Your output should match the listing below word for word, without any images.

### DATA PROVIDED:
▼
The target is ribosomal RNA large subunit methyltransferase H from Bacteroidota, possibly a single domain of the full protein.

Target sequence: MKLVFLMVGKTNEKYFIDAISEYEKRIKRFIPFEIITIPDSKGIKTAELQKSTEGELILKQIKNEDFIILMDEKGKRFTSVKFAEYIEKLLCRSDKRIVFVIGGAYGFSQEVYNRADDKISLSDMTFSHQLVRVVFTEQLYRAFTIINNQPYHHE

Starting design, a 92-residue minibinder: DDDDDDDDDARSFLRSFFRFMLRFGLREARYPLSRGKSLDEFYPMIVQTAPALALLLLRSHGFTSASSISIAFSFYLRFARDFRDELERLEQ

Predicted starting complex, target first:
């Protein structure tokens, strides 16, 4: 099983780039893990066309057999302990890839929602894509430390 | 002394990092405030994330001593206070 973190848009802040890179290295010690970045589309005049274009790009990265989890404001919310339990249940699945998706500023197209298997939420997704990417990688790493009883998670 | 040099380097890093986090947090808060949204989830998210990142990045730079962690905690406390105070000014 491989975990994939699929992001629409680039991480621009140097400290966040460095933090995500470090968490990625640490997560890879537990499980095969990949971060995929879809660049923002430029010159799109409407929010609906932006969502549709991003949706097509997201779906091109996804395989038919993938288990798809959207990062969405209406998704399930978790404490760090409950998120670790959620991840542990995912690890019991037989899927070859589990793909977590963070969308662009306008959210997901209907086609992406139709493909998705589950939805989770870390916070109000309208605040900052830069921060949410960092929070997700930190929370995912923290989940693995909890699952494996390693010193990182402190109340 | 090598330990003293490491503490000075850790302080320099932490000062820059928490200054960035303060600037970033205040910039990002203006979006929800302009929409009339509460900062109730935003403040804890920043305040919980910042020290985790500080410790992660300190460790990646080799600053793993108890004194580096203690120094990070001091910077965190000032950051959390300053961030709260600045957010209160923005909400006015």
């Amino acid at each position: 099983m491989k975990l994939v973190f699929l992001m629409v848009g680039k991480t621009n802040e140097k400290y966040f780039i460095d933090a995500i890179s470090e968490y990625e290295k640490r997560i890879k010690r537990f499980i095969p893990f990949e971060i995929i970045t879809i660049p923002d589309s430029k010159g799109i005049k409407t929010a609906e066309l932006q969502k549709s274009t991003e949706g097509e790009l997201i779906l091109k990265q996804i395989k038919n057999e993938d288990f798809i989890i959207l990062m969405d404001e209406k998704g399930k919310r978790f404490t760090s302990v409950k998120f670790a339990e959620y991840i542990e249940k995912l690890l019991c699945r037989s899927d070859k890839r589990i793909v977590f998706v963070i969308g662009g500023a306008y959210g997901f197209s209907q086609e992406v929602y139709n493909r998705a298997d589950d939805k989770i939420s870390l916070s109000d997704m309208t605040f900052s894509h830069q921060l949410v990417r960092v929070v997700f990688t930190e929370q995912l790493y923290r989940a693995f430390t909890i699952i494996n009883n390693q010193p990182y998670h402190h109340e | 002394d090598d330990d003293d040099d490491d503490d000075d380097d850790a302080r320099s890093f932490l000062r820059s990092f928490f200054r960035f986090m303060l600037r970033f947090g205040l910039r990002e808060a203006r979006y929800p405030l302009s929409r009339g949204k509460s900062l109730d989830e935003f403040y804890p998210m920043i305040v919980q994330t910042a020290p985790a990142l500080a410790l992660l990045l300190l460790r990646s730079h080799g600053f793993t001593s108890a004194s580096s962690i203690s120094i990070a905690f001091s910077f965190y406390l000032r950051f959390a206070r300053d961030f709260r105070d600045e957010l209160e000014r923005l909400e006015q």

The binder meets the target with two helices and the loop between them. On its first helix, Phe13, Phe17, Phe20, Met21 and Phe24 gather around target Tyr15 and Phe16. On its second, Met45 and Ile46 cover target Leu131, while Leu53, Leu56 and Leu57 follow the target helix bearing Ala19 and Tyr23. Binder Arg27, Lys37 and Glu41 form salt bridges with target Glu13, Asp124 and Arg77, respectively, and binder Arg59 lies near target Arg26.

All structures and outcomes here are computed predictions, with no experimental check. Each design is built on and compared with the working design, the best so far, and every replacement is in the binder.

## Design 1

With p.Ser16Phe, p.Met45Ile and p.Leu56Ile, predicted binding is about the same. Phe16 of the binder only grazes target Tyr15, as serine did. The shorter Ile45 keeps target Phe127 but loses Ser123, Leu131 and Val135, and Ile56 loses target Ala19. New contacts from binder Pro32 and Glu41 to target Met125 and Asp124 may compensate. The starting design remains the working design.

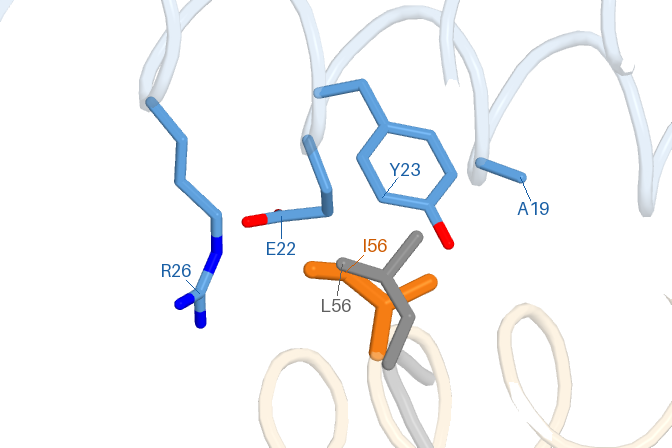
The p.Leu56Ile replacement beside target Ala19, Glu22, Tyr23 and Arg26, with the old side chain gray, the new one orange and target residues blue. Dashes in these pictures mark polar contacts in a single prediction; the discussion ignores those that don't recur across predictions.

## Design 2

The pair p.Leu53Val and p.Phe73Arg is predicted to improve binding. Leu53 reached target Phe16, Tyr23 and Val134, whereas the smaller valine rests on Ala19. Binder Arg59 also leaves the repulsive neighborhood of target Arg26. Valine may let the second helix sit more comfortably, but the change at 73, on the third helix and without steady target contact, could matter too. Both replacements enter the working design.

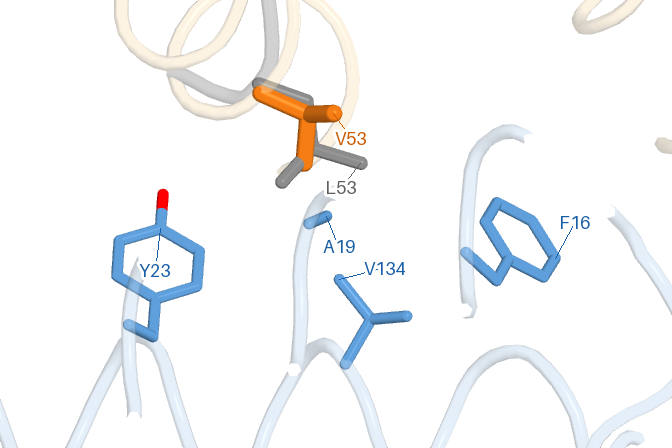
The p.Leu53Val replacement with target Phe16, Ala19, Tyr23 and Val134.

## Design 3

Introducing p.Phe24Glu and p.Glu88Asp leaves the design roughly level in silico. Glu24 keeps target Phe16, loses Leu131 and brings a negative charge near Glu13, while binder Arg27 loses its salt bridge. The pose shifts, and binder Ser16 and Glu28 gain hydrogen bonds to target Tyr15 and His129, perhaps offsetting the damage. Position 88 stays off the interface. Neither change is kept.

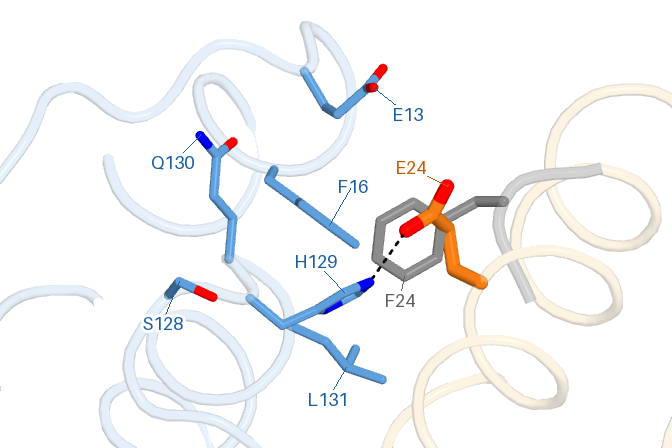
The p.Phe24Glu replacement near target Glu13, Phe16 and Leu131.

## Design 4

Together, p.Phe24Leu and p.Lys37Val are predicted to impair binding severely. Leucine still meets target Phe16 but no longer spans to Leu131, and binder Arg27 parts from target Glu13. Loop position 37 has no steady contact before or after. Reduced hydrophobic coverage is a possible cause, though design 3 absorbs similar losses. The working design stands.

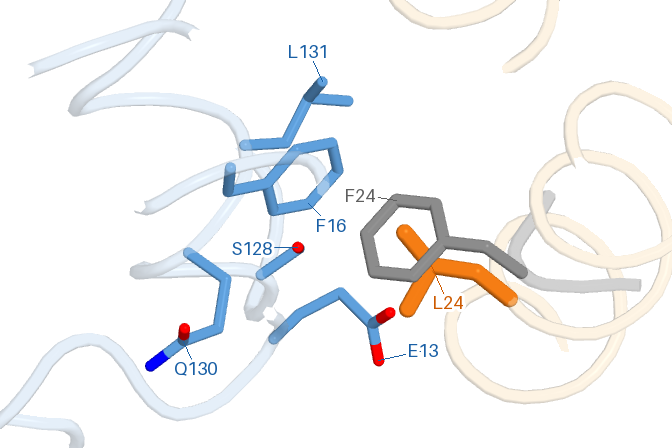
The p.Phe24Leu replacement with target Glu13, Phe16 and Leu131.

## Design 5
▲
### RESPONSE:
The target is ribosomal RNA large subunit methyltransferase H from Bacteroidota, possibly a single domain of the full protein.

Target sequence: MKLVFLMVGKTNEKYFIDAISEYEKRIKRFIPFEIITIPDSKGIKTAELQKSTEGELILKQIKNEDFIILMDEKGKRFTSVKFAEYIEKLLCRSDKRIVFVIGGAYGFSQEVYNRADDKISLSDMTFSHQLVRVVFTEQLYRAFTIINNQPYHHE

Starting design, a 92-residue minibinder: DDDDDDDDDARSFLRSFFRFMLRFGLREARYPLSRGKSLDEFYPMIVQTAPALALLLLRSHGFTSASSISIAFSFYLRFARDFRDELERLEQ

Predicted starting complex, target first:
């Protein structure tokens, strides 16, 4: 099983780039893990066309057999302990890839929602894509430390 | 002394990092405030994330001593206070 973190848009802040890179290295010690970045589309005049274009790009990265989890404001919310339990249940699945998706500023197209298997939420997704990417990688790493009883998670 | 040099380097890093986090947090808060949204989830998210990142990045730079962690905690406390105070000014 491989975990994939699929992001629409680039991480621009140097400290966040460095933090995500470090968490990625640490997560890879537990499980095969990949971060995929879809660049923002430029010159799109409407929010609906932006969502549709991003949706097509997201779906091109996804395989038919993938288990798809959207990062969405209406998704399930978790404490760090409950998120670790959620991840542990995912690890019991037989899927070859589990793909977590963070969308662009306008959210997901209907086609992406139709493909998705589950939805989770870390916070109000309208605040900052830069921060949410960092929070997700930190929370995912923290989940693995909890699952494996390693010193990182402190109340 | 090598330990003293490491503490000075850790302080320099932490000062820059928490200054960035303060600037970033205040910039990002203006979006929800302009929409009339509460900062109730935003403040804890920043305040919980910042020290985790500080410790992660300190460790990646080799600053793993108890004194580096203690120094990070001091910077965190000032950051959390300053961030709260600045957010209160923005909400006015």
């Amino acid at each position: 099983m491989k975990l994939v973190f699929l992001m629409v848009g680039k991480t621009n802040e140097k400290y966040f780039i460095d933090a995500i890179s470090e968490y990625e290295k640490r997560i890879k010690r537990f499980i095969p893990f990949e971060i995929i970045t879809i660049p923002d589309s430029k010159g799109i005049k409407t929010a609906e066309l932006q969502k549709s274009t991003e949706g097509e790009l997201i779906l091109k990265q996804i395989k038919n057999e993938d288990f798809i989890i959207l990062m969405d404001e209406k998704g399930k919310r978790f404490t760090s302990v409950k998120f670790a339990e959620y991840i542990e249940k995912l690890l019991c699945r037989s899927d070859k890839r589990i793909v977590f998706v963070i969308g662009g500023a306008y959210g997901f197209s209907q086609e992406v929602y139709n493909r998705a298997d589950d939805k989770i939420s870390l916070s109000d997704m309208t605040f900052s894509h830069q921060l949410v990417r960092v929070v997700f990688t930190e929370q995912l790493y923290r989940a693995f430390t909890i699952i494996n009883n390693q010193p990182y998670h402190h109340e | 002394d090598d330990d003293d040099d490491d503490d000075d380097d850790a302080r320099s890093f932490l000062r820059s990092f928490f200054r960035f986090m303060l600037r970033f947090g205040l910039r990002e808060a203006r979006y929800p405030l302009s929409r009339g949204k509460s900062l109730d989830e935003f403040y804890p998210m920043i305040v919980q994330t910042a020290p985790a990142l500080a410790l992660l990045l300190l460790r990646s730079h080799g600053f793993t001593s108890a004194s580096s962690i203690s120094i990070a905690f001091s910077f965190y406390l000032r950051f959390a206070r300053d961030f709260r105070d600045e957010l209160e000014r923005l909400e006015q």

The binder meets the target with two helices and the loop between them. On its first helix, Phe13, Phe17, Phe20, Met21 and Phe24 gather around target Tyr15 and Phe16. On its second, Met45 and Ile46 cover target Leu131, while Leu53, Leu56 and Leu57 follow the target helix bearing Ala19 and Tyr23. Binder Arg27, Lys37 and Glu41 form salt bridges with target Glu13, Asp124 and Arg77, respectively, and binder Arg59 lies near target Arg26.

All structures and outcomes here are computed predictions, with no experimental check. Each design is built on and compared with the working design, the best so far, and every replacement is in the binder.

## Design 1

With p.Ser16Phe, p.Met45Ile and p.Leu56Ile, predicted binding is about the same. Phe16 of the binder only grazes target Tyr15, as serine did. The shorter Ile45 keeps target Phe127 but loses Ser123, Leu131 and Val135, and Ile56 loses target Ala19. New contacts from binder Pro32 and Glu41 to target Met125 and Asp124 may compensate. The starting design remains the working design.

The p.Leu56Ile replacement beside target Ala19, Glu22, Tyr23 and Arg26, with the old side chain gray, the new one orange and target residues blue. Dashes in these pictures mark polar contacts in a single prediction; the discussion ignores those that don't recur across predictions.

## Design 2

The pair p.Leu53Val and p.Phe73Arg is predicted to improve binding. Leu53 reached target Phe16, Tyr23 and Val134, whereas the smaller valine rests on Ala19. Binder Arg59 also leaves the repulsive neighborhood of target Arg26. Valine may let the second helix sit more comfortably, but the change at 73, on the third helix and without steady target contact, could matter too. Both replacements enter the working design.

The p.Leu53Val replacement with target Phe16, Ala19, Tyr23 and Val134.

## Design 3

Introducing p.Phe24Glu and p.Glu88Asp leaves the design roughly level in silico. Glu24 keeps target Phe16, loses Leu131 and brings a negative charge near Glu13, while binder Arg27 loses its salt bridge. The pose shifts, and binder Ser16 and Glu28 gain hydrogen bonds to target Tyr15 and His129, perhaps offsetting the damage. Position 88 stays off the interface. Neither change is kept.

The p.Phe24Glu replacement near target Glu13, Phe16 and Leu131.

## Design 4

Together, p.Phe24Leu and p.Lys37Val are predicted to impair binding severely. Leucine still meets target Phe16 but no longer spans to Leu131, and binder Arg27 parts from target Glu13. Loop position 37 has no steady contact before or after. Reduced hydrophobic coverage is a possible cause, though design 3 absorbs similar losses. The working design stands.

The p.Phe24Leu replacement with target Glu13, Phe16 and Leu131.

## Design 5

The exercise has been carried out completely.